[Data entries]

━━━━━━━━

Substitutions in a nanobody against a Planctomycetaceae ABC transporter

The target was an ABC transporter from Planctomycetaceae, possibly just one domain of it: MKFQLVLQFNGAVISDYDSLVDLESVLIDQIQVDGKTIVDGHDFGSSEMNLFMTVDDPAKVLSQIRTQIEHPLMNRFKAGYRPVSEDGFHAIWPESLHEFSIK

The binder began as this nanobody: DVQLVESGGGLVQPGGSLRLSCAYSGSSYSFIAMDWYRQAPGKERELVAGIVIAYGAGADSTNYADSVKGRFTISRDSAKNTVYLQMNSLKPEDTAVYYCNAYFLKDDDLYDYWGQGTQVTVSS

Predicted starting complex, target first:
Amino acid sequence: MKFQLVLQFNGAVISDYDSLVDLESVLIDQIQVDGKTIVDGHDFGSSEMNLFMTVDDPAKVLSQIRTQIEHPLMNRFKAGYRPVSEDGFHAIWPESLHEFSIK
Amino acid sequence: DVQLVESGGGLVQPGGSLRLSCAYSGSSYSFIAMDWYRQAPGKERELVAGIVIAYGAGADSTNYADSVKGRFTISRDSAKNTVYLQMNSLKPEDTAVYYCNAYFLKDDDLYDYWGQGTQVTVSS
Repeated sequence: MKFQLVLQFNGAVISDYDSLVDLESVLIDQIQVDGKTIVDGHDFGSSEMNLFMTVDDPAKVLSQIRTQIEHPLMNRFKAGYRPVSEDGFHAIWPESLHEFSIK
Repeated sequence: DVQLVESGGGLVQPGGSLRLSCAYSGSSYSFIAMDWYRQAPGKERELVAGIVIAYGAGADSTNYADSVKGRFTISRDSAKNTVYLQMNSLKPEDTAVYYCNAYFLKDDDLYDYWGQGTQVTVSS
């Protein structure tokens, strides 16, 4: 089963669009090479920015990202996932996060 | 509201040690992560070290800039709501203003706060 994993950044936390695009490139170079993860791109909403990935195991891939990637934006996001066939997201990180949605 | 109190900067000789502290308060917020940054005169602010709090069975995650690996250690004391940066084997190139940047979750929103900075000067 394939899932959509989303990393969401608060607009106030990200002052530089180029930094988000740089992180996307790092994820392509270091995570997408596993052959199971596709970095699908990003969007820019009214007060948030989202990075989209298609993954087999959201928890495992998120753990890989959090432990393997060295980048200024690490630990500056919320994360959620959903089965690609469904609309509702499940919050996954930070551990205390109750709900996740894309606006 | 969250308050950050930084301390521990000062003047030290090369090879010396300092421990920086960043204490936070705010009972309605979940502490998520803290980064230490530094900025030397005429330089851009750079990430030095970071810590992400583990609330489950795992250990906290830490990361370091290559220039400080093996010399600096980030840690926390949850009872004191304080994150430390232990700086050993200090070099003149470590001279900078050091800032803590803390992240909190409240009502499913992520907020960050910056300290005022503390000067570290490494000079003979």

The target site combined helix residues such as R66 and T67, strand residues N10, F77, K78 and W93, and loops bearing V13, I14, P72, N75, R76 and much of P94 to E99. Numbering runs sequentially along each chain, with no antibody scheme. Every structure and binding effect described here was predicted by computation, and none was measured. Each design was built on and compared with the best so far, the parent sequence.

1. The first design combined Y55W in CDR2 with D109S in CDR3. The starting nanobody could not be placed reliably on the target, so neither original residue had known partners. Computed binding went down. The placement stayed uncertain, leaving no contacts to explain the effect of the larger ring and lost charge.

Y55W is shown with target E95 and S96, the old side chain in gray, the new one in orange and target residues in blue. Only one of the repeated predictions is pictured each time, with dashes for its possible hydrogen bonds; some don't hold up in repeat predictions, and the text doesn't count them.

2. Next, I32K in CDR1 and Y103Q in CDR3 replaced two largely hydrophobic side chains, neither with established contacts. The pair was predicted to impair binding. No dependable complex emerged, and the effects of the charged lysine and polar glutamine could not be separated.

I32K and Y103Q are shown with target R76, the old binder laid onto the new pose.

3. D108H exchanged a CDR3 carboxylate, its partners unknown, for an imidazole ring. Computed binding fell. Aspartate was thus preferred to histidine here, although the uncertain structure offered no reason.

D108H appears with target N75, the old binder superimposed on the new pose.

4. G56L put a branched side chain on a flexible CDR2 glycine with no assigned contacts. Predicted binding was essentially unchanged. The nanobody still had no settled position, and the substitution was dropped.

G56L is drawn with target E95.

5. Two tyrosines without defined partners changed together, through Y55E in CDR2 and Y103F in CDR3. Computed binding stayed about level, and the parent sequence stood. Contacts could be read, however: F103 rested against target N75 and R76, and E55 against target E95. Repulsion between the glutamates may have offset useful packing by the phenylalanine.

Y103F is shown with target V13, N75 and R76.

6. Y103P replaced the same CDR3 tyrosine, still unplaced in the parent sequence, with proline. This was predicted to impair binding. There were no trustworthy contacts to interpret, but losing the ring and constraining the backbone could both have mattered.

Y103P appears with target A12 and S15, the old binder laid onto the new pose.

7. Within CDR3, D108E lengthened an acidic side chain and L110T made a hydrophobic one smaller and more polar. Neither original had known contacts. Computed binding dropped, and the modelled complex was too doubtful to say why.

━━━━━━━━

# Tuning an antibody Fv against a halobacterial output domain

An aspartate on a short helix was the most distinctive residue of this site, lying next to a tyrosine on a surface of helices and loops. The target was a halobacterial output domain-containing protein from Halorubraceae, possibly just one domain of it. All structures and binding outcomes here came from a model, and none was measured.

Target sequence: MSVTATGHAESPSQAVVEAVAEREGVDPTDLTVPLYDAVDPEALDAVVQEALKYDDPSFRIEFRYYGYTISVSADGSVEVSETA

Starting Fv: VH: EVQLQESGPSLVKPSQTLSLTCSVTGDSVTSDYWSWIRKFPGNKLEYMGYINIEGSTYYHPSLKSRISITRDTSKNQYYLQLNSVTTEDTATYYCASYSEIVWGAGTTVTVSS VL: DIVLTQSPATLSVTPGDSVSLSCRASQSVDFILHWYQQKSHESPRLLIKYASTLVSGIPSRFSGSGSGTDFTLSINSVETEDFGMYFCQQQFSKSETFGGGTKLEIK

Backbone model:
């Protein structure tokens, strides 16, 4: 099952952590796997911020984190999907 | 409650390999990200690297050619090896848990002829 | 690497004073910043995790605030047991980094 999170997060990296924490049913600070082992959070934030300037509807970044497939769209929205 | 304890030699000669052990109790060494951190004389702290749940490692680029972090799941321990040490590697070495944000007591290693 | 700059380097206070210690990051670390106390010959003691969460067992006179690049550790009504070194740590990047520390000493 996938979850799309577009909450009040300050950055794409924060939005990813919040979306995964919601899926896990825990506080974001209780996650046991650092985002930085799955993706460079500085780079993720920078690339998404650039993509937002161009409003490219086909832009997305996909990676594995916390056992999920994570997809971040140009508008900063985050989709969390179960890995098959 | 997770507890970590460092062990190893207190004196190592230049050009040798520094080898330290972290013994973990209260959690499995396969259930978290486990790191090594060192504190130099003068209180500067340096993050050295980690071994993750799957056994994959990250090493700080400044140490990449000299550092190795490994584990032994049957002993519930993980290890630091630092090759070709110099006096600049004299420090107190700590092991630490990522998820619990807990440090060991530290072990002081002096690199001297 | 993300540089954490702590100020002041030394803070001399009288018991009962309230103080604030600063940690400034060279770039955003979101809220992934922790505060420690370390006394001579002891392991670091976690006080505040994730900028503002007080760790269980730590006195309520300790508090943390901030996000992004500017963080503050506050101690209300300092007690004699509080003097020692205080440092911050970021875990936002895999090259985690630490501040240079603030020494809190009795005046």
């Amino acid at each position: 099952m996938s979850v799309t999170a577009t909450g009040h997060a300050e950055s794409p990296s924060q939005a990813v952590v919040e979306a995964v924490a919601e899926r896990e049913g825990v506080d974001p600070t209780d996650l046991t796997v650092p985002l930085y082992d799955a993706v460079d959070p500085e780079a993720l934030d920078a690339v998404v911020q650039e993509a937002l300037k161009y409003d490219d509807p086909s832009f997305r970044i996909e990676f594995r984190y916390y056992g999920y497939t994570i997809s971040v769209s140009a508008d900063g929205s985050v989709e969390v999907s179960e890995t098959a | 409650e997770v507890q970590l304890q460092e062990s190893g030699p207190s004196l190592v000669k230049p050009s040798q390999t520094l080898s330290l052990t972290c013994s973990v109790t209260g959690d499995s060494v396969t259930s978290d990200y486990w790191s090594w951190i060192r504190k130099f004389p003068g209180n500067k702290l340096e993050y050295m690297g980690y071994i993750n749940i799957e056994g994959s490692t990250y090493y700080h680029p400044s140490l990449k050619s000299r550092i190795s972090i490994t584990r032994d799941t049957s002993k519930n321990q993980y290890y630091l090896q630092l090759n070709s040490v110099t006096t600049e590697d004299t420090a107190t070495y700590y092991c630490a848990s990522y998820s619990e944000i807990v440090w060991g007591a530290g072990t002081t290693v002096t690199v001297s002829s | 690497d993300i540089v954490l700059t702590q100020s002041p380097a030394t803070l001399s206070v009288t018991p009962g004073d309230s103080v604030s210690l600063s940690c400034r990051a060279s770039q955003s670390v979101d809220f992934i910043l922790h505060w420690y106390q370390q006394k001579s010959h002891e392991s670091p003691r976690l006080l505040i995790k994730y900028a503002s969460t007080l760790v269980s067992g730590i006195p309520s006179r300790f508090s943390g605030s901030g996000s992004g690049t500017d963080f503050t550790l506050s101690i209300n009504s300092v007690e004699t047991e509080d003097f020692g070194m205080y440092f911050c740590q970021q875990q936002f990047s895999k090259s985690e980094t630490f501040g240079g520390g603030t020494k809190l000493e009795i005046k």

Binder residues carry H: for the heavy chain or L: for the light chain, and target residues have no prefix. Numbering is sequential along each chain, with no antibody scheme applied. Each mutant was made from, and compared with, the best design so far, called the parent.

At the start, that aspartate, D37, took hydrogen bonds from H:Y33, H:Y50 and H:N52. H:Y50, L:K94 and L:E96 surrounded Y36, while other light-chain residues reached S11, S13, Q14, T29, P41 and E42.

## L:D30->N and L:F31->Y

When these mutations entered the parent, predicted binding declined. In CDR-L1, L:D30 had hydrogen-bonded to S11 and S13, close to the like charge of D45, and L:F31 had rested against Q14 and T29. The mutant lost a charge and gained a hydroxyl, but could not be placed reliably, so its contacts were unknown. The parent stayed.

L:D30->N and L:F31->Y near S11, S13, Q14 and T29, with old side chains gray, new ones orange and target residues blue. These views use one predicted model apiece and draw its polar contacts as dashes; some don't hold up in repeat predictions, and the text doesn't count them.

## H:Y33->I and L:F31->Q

━━━━━━━━

▸ WHAT IS NEEDED
Extract exactly and only the lines above from the line containing "G56L is drawn with target E95." through the line containing "7. Within CDR3, D108E", both end lines included.

▸ OUTPUT FOR THIS TASK
G56L is drawn with target E95.

5. Two tyrosines without defined partners changed together, through Y55E in CDR2 and Y103F in CDR3. Computed binding stayed about level, and the parent sequence stood. Contacts could be read, however: F103 rested against target N75 and R76, and E55 against target E95. Repulsion between the glutamates may have offset useful packing by the phenylalanine.

Y103F is shown with target V13, N75 and R76.

6. Y103P replaced the same CDR3 tyrosine, still unplaced in the parent sequence, with proline. This was predicted to impair binding. There were no trustworthy contacts to interpret, but losing the ring and constraining the backbone could both have mattered.

Y103P appears with target A12 and S15, the old binder laid onto the new pose.

7. Within CDR3, D108E lengthened an acidic side chain and L110T made a hydrophobic one smaller and more polar. Neither original had known contacts. Computed binding dropped, and the modelled complex was too doubtful to say why.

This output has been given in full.